LTO: Ihre Gründe dafür, die türkische Staatsbürgerschaft aufzugeben, sind ja sehr praktischer Natur. Hätten Sie diese Entscheidung auch aus der bloßen theoretischen Überlegung heraus getroffen, dass in der Türkei nicht dasselbe Maß an Rechtsstaatlichkeit gewährt wird?
Ateş: Theoretisch hatte ich die doppelte Staatsbürgerschaft ja seinerzeit bejaht und bin wieder in die türkische eingetreten, nachdem ich in den 80ern meinen türkischen Pass abgeben musste, um den deutschen zu bekommen. In den 90ern konnte ich dann wieder beide Staatsangehörigkeiten annehmen. Die politischen Umstände waren aber damals in der Türkei ja nicht besser als heute. Nun habe ich praktisch erlebt, was ich mir vorher in der Theorie nur überlegt hatte. Danach sieht man die Dinge doch anders und fragt sich, ob die zwei Pässe wirklich so ein Privileg sind.
2/2: "Entscheidungszwang ist eine Chance"

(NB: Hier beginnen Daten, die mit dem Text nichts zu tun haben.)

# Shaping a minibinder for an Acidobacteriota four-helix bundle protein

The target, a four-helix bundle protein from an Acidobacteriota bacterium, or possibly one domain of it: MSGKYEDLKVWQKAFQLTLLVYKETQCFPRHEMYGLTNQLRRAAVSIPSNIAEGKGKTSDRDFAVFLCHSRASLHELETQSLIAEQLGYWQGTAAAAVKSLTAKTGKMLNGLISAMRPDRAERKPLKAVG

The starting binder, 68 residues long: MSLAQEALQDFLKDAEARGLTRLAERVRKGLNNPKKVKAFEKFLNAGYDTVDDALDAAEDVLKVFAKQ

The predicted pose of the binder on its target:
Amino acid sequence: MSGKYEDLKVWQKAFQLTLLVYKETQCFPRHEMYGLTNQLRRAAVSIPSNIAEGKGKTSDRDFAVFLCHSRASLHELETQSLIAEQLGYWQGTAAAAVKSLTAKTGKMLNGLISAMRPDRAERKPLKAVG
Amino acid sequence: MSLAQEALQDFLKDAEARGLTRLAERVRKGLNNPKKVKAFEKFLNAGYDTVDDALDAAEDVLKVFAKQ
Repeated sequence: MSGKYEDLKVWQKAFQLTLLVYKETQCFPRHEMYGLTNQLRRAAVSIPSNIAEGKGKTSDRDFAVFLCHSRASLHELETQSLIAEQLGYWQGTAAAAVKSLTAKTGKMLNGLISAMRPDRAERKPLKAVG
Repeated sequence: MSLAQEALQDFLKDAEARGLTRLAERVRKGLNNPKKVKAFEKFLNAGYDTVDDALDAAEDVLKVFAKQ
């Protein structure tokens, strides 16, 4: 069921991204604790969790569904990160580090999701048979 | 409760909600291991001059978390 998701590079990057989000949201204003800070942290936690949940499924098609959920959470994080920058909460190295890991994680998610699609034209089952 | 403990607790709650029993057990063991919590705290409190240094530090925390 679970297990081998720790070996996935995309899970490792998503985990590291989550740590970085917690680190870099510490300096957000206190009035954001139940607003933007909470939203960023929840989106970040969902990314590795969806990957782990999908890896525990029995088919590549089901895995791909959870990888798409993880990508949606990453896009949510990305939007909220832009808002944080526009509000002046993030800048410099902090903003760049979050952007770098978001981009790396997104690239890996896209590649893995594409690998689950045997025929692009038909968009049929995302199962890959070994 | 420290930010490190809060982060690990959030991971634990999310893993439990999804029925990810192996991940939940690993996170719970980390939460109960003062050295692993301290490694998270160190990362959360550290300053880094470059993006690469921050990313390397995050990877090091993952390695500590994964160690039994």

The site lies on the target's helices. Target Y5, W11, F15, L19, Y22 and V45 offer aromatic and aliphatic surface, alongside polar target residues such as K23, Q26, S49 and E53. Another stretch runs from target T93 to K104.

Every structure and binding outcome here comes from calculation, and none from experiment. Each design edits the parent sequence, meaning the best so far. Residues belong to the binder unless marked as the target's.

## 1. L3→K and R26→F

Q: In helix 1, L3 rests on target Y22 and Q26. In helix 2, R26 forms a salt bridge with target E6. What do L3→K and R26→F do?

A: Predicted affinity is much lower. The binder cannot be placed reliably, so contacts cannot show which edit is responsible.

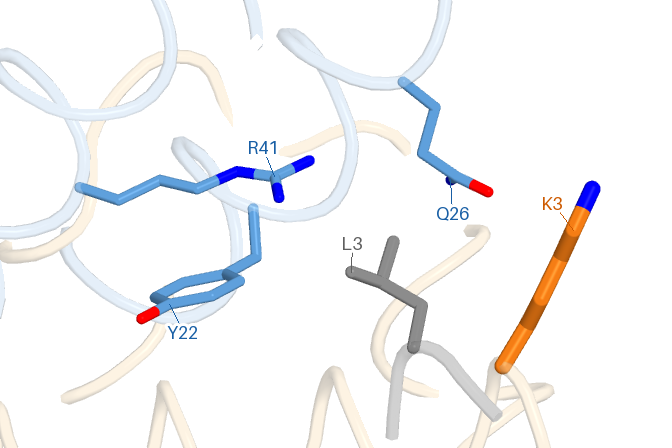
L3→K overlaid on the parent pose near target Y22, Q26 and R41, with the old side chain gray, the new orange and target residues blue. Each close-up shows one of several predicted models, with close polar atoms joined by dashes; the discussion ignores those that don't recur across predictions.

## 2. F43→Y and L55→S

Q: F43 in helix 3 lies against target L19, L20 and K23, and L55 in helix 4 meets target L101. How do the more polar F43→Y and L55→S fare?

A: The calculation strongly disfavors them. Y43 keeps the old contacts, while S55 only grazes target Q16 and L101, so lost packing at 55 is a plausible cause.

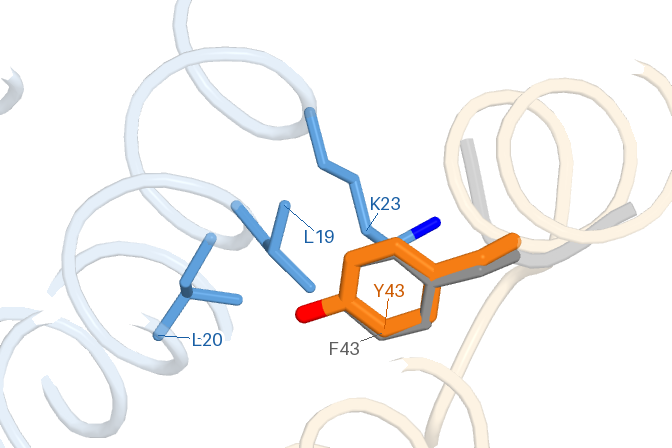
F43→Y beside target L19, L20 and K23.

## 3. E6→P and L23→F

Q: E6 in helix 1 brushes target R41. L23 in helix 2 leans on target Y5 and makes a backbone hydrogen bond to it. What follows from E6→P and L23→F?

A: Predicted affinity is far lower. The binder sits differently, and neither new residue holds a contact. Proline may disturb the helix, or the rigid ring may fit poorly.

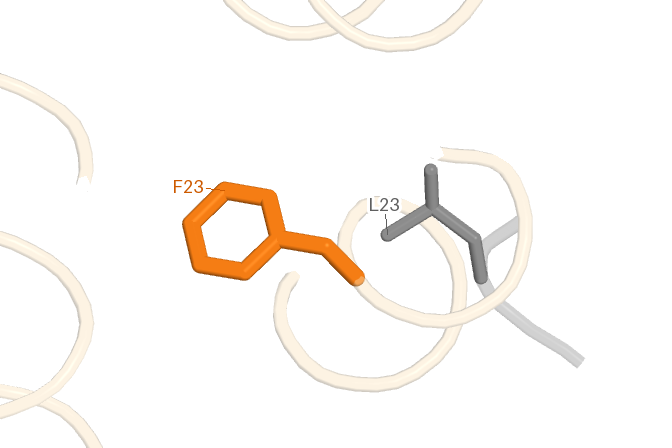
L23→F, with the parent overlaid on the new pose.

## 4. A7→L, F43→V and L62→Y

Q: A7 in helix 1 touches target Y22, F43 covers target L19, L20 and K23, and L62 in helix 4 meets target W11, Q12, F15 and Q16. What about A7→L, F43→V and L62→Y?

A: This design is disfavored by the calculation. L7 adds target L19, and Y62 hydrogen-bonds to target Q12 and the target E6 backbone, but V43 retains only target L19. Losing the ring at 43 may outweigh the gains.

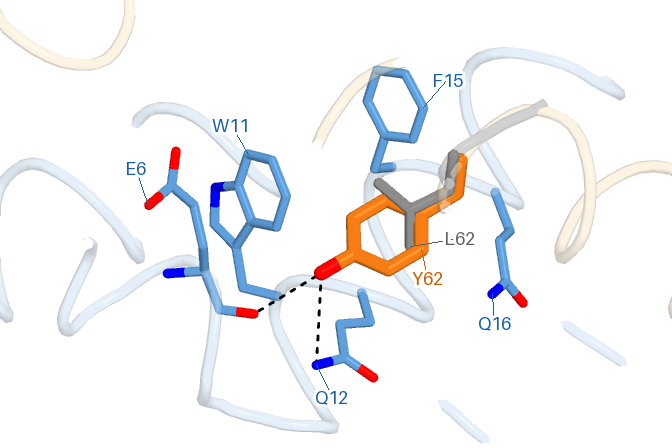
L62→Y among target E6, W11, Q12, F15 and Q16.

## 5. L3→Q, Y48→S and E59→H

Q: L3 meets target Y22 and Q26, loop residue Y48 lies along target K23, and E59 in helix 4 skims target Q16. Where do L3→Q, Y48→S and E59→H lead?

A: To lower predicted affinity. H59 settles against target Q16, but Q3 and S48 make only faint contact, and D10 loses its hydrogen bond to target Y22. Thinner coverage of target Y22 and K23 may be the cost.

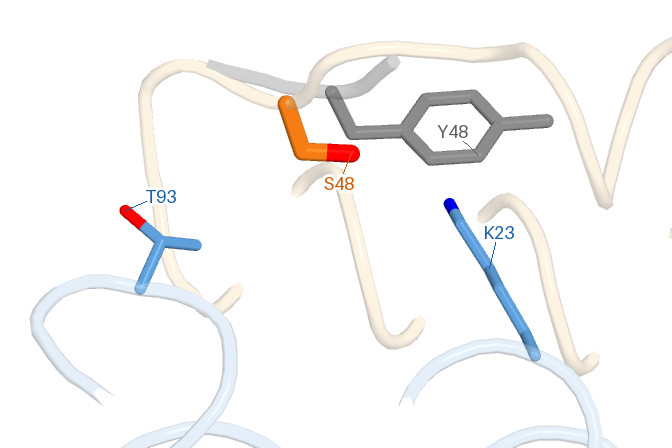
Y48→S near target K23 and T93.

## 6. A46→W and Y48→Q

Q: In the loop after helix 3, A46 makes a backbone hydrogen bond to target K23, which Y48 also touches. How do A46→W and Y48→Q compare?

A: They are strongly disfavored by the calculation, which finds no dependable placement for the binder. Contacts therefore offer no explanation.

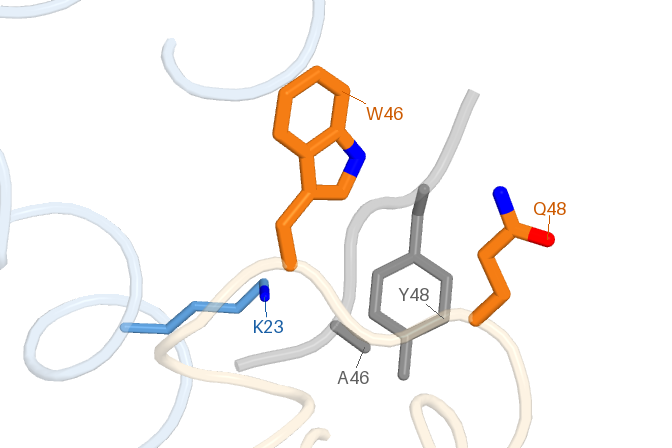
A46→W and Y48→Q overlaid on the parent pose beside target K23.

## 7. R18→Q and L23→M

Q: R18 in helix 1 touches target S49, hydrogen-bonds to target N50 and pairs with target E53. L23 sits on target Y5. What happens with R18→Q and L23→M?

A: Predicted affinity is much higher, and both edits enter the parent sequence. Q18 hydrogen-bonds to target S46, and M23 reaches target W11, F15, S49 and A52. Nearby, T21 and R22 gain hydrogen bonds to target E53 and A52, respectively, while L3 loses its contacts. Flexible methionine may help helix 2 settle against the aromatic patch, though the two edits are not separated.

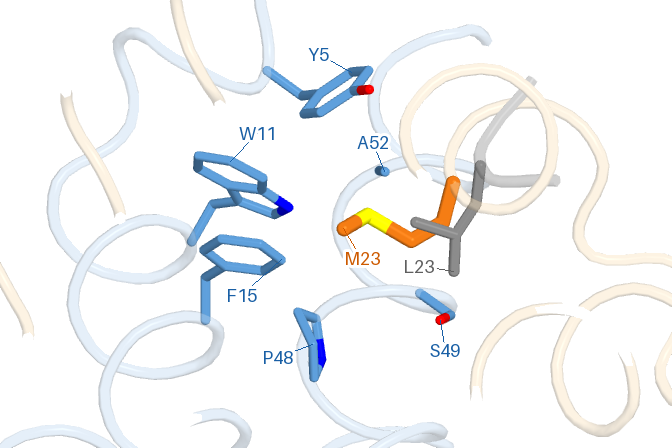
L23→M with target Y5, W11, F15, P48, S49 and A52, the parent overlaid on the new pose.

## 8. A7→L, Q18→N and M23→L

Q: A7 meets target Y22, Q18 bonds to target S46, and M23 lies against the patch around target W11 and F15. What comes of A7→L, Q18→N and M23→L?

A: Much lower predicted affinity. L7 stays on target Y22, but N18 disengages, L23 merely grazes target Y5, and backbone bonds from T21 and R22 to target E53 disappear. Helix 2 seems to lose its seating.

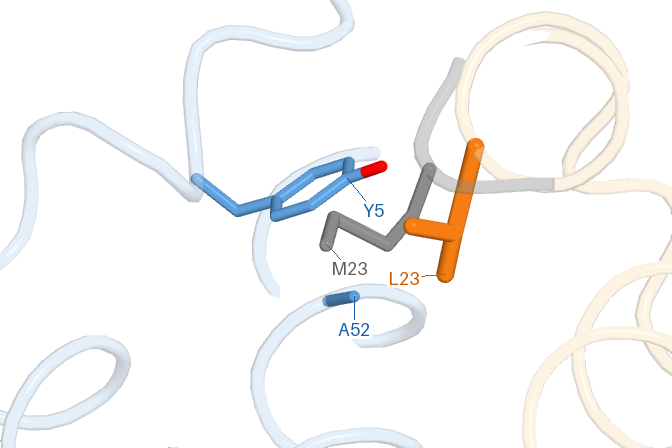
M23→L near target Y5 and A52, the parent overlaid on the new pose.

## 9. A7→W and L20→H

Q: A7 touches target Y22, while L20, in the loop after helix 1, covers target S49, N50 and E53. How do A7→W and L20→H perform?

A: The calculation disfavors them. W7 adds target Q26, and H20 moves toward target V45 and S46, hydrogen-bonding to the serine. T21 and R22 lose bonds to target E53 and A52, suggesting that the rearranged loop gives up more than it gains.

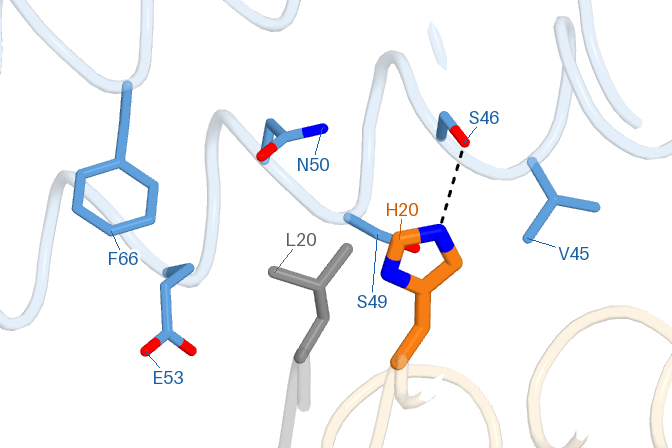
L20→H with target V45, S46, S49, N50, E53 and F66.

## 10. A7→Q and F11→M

LTO: Dieses Mal haben Sie ihre türkische Staatsangehörigkeit freiwillig aufgegeben. Sie hätten auch beide Pässe behalten können. In Deutschland geborene Kinder von Nicht-EU-Ausländern, die zwei Staatsbürgerschaften besitzen, müssen sich nun mit der Volljährigkeit entscheiden, welche Staatsbürgerschaft sie behalten wollen. Erklären sie sich nicht, verlieren sie mit ihrem 23. Lebensjahr automatisch die deutsche Staatsbürgerschaft. Sie haben also nicht die Alternative, auch beide Pässe zu behalten. Halten Sie das für richtig?
Ateş: Da die Rechtslage und die politische Situation in den beiden Ländern so extrem unterschiedlich sind, denke ich, dass die Menschen, die das als Zwang erleben, zwei Takte länger darüber nachdenken sollten. Ich sehe diese Aufforderung, sich zu entscheiden, inzwischen nicht mehr so negativ. Vorher habe ich auch gefragt, warum werden junge Menschen in einen Loyalitätskonflikt hineingezwungen, zu einer Entscheidung gedrängt, die sie zerreißt.
Heute sehe ich das positiv. Die jungen Menschen, die sich entscheiden müssen, brauchen aber natürlich Unterstützung. Sie müssen sich früh genug klar darüber werden, welche Staatsangehörigkeit sie behalten wollen. Dazu brauchen sie umfassende Kenntnisse über die politische Lage in den beiden Ländern. In der öffentlichen Debatte spielt aber nur die emotionale Ebene eine Rolle, Identitätskonflikte werden heraufbeschworen. Es fehlt an einer differenzierten Betrachtung.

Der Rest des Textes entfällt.